As for my personal progress. I recently started working to slow the bleeding from my bank account....so this has also slowed my training progress.
However, I'm only working just enough so I can pay my rent without using borrowed money for it. Works out to be around 20 hours (rarely less....sometimes more) per week.
That being said, I will still have my instrument rating completed in only 5 weeks (provided I pass my checkride on the 9th
).

All together, I am still on track to finish the program in no more than 6 months (0 to Hero....ie. all my ratings: private to instructor included), and maybe less if I keep up the hard work....

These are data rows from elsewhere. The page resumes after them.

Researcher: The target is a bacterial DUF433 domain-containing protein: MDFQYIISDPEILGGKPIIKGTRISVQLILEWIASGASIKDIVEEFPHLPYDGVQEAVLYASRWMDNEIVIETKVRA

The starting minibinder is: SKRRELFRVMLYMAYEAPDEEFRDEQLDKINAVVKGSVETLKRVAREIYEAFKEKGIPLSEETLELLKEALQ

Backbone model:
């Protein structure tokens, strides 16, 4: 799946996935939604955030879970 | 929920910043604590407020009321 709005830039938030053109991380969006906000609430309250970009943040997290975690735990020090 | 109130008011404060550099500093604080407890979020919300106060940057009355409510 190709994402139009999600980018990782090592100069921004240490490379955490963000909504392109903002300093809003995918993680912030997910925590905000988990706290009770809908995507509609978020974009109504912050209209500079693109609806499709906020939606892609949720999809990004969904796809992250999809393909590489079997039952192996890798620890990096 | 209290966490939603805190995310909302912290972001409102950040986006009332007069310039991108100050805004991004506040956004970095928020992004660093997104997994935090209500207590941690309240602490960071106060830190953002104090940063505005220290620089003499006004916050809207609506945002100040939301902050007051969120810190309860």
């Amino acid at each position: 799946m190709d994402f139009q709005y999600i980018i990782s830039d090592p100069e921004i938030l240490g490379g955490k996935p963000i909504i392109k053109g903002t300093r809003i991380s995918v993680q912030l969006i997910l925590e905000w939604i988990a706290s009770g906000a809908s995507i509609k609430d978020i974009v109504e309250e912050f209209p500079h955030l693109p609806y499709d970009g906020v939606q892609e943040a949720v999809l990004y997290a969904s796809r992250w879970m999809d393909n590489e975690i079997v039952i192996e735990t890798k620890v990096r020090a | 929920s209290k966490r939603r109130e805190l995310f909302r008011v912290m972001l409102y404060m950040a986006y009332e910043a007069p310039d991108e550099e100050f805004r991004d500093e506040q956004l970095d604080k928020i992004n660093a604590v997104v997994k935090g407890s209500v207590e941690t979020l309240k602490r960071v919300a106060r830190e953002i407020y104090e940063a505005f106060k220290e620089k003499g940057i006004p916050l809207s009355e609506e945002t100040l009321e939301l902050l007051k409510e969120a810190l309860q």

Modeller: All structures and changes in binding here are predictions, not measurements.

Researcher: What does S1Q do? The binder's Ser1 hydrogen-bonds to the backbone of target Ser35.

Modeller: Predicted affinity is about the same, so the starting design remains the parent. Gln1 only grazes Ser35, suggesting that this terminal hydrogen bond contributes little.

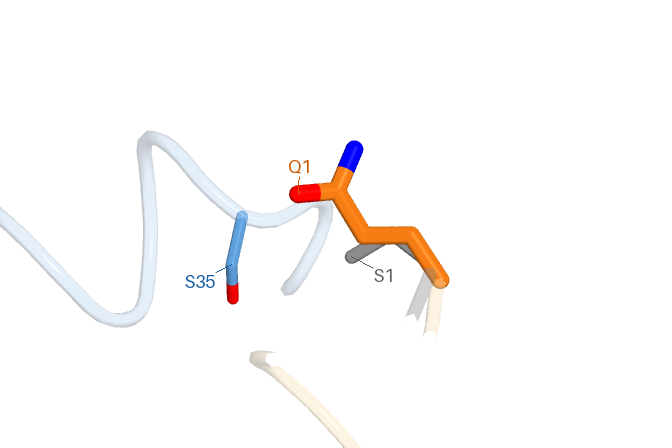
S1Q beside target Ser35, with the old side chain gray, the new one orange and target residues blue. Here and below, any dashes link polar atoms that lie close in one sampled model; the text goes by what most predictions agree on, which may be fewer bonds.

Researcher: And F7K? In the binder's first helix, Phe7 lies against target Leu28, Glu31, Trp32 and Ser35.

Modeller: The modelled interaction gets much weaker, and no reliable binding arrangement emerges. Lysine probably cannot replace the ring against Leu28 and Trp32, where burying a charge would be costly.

On a different note, I've noticed people talking about ATP on this thread and how they can finish everything in 3 months......
I don't doubt that it can be done.....In fact, I'm fairly certain that it is true, but I question your ability to retain all this information if you're just cramming it down your throat. More power to you, if you can.
However, I'm no dummy and I can't imagine being able to retain all this information in that short amount of time. Completing it in twice as much time is pushing the envelope IMHO. And yes, I realize everyone learns at a different rate.....and there might be someone out there who will have no problem with knowledge retention.....however, they will be the exception, not the norm.......so don't attack me for my opinions.
I have a friend who did his instrument rating in 10 days and he doesn't remember $&!#. So what good did it do for him?....Not much.
The question you should be asking yourself is: Are you trying to be the weekend warrior out for a joyride in your plane, or do you want to do this for a living? Makes a big difference.

As always, question, comments, concerns are welcome and can be directed to me via the thread or e-mail.